▸ **Input for this task**
######

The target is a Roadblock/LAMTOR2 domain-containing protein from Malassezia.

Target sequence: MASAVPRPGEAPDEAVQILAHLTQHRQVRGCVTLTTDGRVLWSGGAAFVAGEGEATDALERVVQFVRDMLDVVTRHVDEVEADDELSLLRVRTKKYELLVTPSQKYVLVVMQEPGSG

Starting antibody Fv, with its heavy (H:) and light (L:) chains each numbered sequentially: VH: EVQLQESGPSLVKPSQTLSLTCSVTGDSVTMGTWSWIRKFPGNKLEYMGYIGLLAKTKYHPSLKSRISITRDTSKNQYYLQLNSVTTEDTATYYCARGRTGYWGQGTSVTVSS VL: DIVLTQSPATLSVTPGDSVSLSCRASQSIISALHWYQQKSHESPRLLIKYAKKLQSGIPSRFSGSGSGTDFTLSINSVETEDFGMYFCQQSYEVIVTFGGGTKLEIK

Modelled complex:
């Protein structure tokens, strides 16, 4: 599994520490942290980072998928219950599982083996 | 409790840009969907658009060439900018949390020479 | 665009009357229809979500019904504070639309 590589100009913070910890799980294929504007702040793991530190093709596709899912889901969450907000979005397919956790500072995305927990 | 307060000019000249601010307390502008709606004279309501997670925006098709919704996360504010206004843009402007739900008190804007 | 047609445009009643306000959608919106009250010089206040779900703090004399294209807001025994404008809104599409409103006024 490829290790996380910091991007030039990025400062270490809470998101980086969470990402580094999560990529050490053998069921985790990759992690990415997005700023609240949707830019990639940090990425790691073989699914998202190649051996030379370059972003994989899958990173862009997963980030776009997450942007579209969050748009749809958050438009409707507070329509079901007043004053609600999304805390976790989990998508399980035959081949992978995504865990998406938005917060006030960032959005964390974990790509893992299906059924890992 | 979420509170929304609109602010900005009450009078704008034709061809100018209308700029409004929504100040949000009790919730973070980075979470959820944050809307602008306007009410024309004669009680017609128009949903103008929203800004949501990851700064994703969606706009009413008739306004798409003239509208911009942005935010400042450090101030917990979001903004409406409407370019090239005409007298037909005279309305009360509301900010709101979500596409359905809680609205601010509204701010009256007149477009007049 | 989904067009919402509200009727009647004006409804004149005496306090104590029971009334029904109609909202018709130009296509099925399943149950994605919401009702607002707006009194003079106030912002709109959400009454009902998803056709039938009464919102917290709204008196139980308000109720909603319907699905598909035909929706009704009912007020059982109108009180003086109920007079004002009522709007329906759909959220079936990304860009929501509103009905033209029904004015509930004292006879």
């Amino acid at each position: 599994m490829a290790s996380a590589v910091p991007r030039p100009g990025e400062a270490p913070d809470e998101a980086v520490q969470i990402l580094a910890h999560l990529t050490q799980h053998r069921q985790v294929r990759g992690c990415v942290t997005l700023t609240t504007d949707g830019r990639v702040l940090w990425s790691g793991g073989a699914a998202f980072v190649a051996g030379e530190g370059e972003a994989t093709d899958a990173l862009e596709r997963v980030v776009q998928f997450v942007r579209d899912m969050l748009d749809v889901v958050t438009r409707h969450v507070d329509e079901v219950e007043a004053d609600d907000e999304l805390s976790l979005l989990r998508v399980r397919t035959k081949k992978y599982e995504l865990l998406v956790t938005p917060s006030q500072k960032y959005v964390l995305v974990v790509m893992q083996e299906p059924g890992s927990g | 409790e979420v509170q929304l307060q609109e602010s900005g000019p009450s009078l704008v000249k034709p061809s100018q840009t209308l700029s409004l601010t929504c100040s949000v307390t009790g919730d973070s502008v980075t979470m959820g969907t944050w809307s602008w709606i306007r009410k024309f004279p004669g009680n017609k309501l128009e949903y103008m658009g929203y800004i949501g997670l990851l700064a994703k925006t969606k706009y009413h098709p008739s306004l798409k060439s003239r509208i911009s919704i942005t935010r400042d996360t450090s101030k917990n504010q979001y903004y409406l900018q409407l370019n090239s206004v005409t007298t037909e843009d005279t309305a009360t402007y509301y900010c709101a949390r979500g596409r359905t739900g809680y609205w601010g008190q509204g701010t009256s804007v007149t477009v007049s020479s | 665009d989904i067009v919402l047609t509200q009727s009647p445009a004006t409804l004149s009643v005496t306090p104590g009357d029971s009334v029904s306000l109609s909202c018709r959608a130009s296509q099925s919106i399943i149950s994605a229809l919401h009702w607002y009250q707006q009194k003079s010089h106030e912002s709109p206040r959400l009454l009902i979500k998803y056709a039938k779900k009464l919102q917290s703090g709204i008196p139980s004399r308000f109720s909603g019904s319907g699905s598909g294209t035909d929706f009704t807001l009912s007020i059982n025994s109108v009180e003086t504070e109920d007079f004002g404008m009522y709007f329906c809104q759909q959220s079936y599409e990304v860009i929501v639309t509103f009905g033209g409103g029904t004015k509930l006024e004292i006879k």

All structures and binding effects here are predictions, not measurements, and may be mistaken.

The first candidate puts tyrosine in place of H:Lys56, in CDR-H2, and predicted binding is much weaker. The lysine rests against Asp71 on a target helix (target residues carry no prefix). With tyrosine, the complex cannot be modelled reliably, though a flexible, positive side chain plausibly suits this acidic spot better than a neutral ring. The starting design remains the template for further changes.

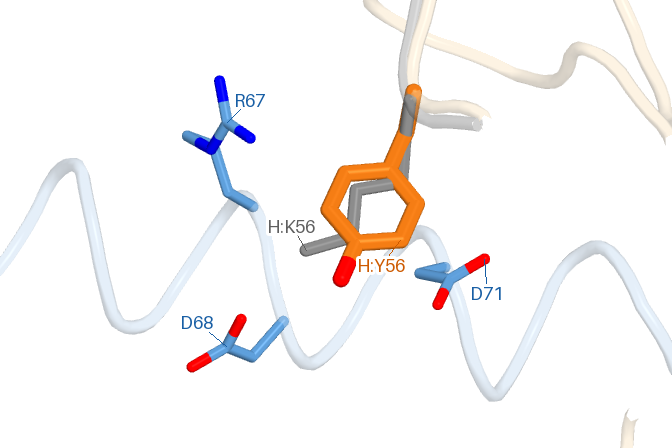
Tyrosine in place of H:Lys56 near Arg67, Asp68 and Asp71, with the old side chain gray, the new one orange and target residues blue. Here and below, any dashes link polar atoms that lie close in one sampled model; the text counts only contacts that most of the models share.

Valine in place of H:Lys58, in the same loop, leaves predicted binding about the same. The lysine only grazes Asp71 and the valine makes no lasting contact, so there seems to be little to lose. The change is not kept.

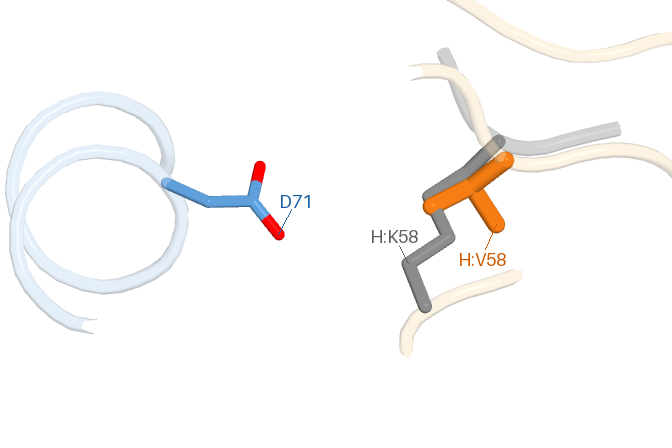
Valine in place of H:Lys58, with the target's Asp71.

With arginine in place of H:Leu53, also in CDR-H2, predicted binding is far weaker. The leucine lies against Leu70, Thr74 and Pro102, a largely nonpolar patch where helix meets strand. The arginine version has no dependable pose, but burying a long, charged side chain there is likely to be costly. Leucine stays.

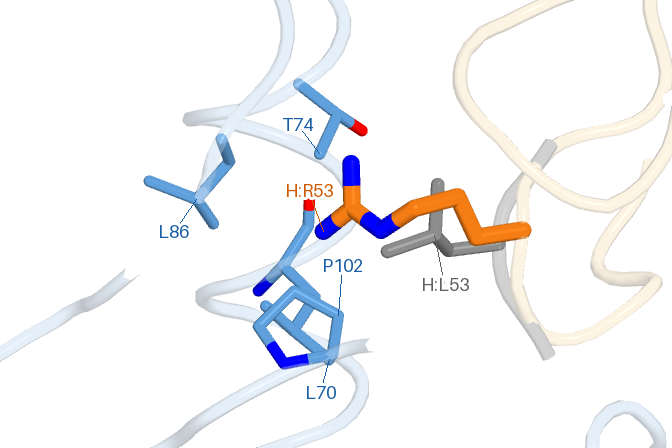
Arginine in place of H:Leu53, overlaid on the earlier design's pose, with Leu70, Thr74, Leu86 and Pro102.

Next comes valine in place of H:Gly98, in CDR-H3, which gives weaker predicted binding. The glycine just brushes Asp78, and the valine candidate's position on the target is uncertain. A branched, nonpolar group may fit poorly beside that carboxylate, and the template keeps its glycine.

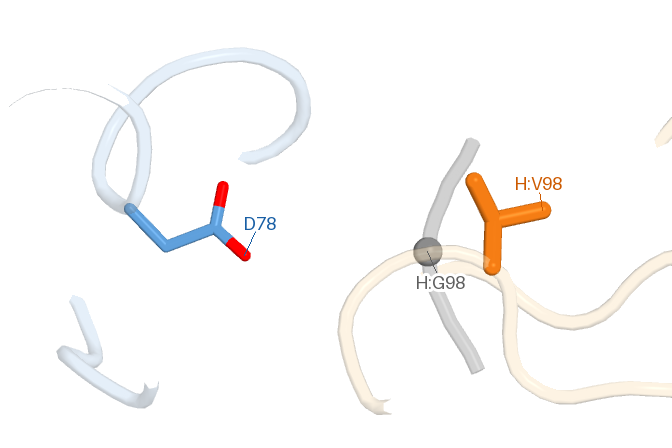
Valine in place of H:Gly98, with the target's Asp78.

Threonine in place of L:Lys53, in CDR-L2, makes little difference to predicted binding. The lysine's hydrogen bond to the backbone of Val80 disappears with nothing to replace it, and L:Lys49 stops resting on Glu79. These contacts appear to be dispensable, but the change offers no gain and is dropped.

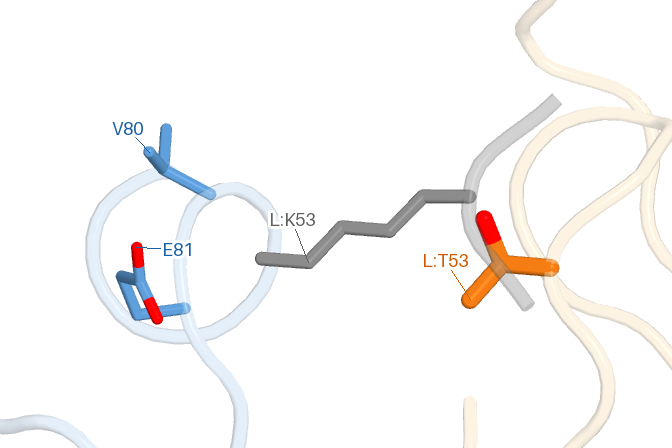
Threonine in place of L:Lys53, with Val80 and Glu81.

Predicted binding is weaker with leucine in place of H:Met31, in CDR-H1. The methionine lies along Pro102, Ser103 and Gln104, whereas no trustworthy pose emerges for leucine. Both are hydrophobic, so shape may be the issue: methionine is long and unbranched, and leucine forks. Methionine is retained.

######

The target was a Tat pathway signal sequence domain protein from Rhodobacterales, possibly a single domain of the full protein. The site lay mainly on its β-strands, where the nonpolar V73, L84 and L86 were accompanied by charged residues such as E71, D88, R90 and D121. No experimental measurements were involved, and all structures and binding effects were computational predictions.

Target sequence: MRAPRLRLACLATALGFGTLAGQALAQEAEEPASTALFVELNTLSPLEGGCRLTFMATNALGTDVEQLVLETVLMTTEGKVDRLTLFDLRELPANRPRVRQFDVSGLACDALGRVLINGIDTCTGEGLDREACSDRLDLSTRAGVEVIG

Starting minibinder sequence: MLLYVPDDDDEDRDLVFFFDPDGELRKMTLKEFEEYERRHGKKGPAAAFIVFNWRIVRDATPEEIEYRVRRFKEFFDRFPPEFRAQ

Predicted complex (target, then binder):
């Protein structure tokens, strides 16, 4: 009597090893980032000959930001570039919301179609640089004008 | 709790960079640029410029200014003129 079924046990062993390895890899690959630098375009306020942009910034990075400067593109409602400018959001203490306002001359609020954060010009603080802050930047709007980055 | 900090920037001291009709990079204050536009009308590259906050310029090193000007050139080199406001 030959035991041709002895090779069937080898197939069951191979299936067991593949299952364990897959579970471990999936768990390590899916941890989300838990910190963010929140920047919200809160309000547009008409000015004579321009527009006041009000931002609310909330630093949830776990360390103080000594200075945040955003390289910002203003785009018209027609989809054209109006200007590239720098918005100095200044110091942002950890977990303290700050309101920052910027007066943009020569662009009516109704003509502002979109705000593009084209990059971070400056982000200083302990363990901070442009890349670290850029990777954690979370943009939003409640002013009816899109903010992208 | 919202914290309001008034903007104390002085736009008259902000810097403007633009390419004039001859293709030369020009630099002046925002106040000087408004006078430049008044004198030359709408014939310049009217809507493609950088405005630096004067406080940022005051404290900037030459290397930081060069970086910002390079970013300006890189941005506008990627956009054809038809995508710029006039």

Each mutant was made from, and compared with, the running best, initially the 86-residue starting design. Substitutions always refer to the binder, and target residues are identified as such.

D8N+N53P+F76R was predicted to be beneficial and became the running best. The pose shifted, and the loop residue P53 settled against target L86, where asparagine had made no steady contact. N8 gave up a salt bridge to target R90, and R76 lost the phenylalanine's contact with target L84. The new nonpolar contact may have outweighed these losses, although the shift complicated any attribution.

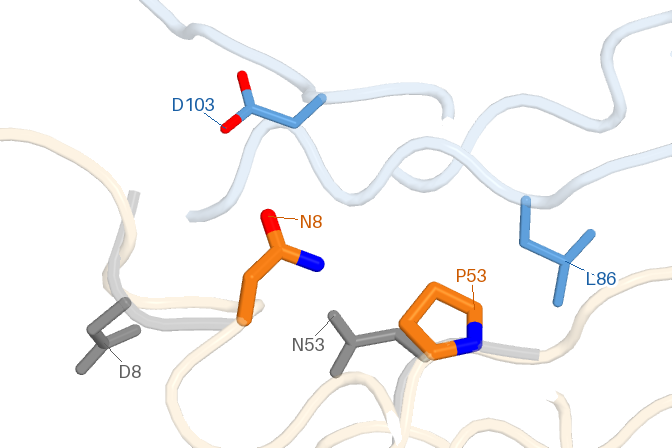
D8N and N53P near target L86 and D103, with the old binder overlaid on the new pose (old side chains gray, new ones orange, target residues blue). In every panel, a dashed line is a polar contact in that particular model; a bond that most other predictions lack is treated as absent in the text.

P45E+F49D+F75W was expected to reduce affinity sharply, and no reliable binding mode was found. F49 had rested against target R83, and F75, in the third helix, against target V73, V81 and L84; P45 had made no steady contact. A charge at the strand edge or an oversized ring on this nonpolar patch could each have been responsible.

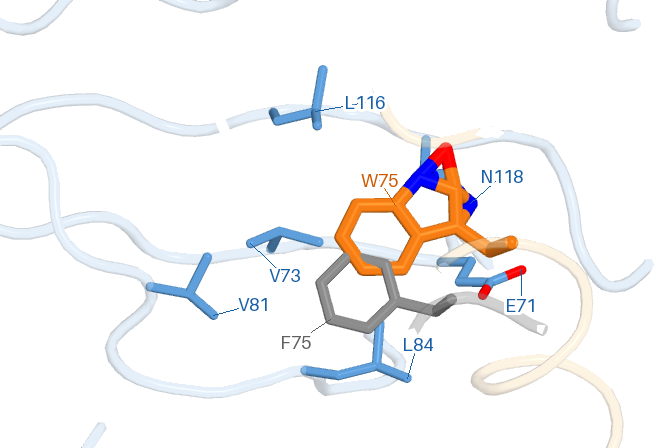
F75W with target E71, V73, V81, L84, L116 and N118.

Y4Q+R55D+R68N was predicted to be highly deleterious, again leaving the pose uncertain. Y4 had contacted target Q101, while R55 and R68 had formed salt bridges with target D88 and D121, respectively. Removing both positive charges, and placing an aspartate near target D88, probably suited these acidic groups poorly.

######

▸ **Task instructions**
Search the listing above for the word "near", and copy every line that has it.

▸ **Solution**
Tyrosine in place of H:Lys56 near Arg67, Asp68 and Asp71, with the old side chain gray, the new one orange and target residues blue. Here and below, any dashes link polar atoms that lie close in one sampled model; the text counts only contacts that most of the models share.
D8N and N53P near target L86 and D103, with the old binder overlaid on the new pose (old side chains gray, new ones orange, target residues blue). In every panel, a dashed line is a polar contact in that particular model; a bond that most other predictions lack is treated as absent in the text.
Y4Q+R55D+R68N was predicted to be highly deleterious, again leaving the pose uncertain. Y4 had contacted target Q101, while R55 and R68 had formed salt bridges with target D88 and D121, respectively. Removing both positive charges, and placing an aspartate near target D88, probably suited these acidic groups poorly.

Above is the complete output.